** Data provided follows **
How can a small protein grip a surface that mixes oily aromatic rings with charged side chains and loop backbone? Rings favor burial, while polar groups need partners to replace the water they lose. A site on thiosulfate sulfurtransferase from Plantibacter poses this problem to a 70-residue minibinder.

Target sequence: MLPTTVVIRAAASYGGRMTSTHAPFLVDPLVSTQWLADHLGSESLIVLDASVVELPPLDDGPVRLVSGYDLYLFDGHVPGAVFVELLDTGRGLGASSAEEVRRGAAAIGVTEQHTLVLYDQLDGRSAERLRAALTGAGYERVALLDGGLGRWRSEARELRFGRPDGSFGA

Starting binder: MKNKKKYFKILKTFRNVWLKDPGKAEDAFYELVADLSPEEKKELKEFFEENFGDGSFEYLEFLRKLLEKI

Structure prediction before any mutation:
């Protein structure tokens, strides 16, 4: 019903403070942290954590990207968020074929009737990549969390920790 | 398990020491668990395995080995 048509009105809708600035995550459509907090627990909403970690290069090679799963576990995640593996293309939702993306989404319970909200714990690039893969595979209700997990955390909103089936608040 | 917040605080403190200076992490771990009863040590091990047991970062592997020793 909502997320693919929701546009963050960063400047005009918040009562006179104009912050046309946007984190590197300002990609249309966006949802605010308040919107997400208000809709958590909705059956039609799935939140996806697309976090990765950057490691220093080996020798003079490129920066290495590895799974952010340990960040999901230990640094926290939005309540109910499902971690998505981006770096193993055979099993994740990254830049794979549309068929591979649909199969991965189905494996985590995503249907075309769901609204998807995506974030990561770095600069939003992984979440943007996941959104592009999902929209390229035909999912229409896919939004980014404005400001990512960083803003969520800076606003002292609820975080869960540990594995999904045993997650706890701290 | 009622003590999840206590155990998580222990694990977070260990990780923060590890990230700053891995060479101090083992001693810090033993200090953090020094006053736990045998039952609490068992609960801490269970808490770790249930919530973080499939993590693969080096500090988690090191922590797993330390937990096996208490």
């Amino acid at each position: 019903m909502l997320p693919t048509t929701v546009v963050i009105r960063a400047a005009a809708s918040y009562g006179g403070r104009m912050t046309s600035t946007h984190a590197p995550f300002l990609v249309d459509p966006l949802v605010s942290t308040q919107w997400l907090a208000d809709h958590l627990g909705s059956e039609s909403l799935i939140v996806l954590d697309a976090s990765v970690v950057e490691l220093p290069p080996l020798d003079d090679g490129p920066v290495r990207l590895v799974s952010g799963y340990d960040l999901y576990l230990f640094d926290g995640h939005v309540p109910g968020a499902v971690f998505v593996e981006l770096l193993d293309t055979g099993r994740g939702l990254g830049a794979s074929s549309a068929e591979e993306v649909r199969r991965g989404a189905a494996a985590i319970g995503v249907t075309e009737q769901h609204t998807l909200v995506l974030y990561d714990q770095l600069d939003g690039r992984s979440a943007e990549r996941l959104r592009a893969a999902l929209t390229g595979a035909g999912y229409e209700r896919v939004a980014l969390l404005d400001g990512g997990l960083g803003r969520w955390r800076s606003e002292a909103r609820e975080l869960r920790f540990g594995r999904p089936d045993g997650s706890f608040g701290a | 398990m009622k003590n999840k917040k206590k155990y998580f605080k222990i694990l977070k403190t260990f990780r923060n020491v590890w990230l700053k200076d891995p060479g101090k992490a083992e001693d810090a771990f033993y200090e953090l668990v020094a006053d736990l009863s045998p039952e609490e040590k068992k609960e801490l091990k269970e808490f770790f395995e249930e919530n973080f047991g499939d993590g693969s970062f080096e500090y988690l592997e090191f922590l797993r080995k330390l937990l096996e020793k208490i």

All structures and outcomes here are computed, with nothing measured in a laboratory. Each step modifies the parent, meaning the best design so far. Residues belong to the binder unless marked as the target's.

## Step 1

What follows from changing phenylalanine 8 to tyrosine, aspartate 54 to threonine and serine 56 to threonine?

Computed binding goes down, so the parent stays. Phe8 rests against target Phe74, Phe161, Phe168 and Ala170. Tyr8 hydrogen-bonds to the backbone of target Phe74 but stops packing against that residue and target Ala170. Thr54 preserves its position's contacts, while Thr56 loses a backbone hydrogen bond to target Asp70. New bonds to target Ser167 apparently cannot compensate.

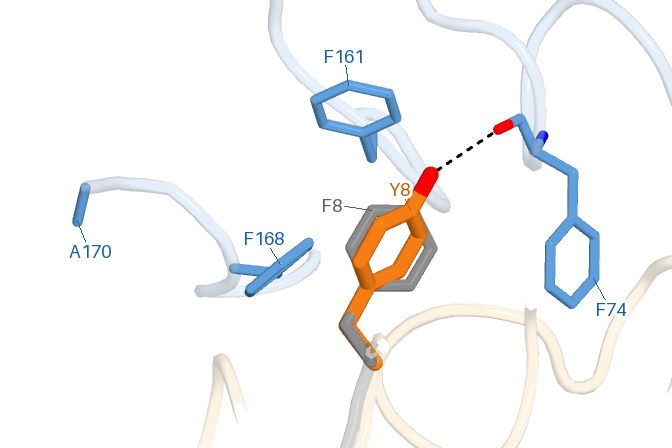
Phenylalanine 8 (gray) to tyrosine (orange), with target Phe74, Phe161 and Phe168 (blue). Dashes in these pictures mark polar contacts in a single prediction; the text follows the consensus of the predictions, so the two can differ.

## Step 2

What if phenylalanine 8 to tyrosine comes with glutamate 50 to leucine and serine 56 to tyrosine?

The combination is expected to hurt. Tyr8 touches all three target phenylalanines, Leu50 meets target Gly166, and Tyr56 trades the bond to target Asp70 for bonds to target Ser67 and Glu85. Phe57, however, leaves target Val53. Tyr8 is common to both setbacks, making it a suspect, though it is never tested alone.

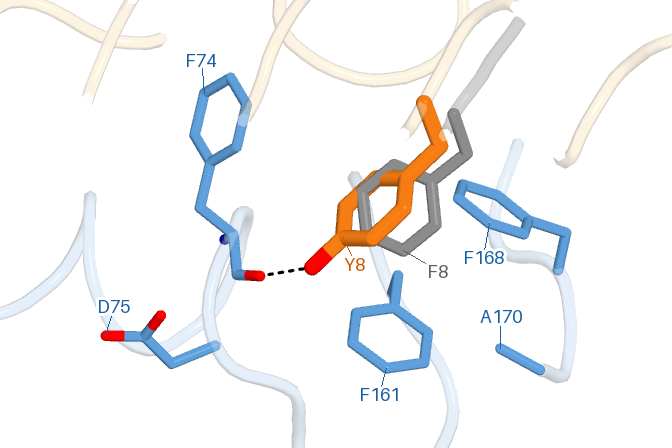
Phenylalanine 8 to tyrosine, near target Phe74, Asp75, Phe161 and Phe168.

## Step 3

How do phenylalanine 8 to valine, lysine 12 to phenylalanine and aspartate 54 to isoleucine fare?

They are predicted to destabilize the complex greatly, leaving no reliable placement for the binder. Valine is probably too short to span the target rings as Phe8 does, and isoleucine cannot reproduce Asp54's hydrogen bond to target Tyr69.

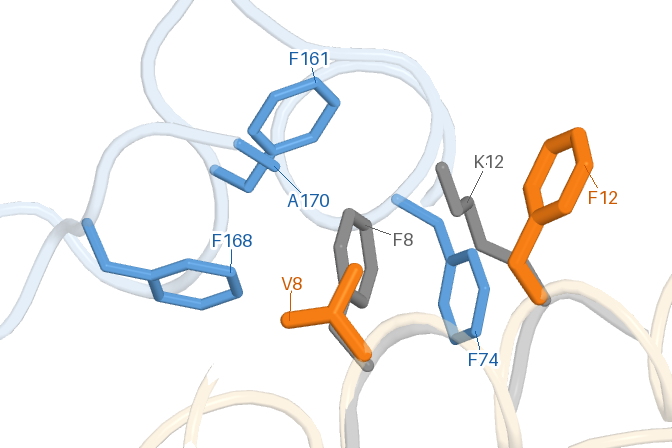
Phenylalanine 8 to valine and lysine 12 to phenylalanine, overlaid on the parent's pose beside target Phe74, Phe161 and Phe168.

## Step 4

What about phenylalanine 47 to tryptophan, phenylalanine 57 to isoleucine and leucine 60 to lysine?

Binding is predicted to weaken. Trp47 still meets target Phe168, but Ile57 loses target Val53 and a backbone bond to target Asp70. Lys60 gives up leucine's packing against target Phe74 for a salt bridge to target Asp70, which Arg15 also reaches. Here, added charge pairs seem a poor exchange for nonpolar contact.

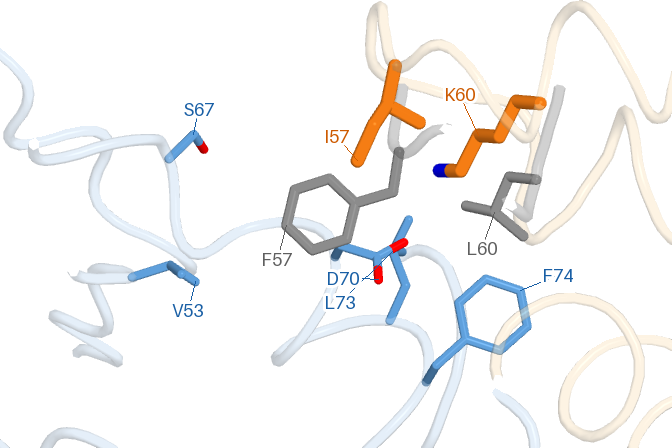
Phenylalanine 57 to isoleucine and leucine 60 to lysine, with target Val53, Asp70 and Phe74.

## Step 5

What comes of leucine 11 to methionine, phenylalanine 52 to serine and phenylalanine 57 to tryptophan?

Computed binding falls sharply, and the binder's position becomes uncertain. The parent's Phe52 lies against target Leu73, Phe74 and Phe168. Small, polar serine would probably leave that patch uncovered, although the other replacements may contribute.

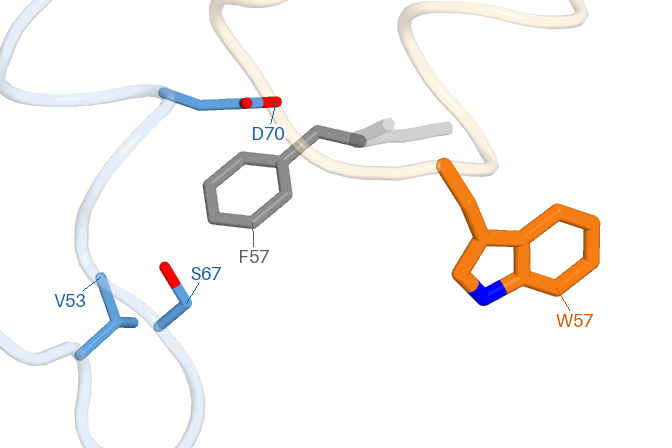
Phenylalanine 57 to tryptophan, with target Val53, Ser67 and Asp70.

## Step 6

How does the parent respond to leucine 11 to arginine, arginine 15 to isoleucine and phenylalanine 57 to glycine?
** End of Data provided **
Exercise details >> From the records, copy every line that has the string "predicted" in it.

Result of the exercise >>
They are predicted to destabilize the complex greatly, leaving no reliable placement for the binder. Valine is probably too short to span the target rings as Phe8 does, and isoleucine cannot reproduce Asp54's hydrogen bond to target Tyr69.
Binding is predicted to weaken. Trp47 still meets target Phe168, but Ile57 loses target Val53 and a backbone bond to target Asp70. Lys60 gives up leucine's packing against target Phe74 for a salt bridge to target Asp70, which Arg15 also reaches. Here, added charge pairs seem a poor exchange for nonpolar contact.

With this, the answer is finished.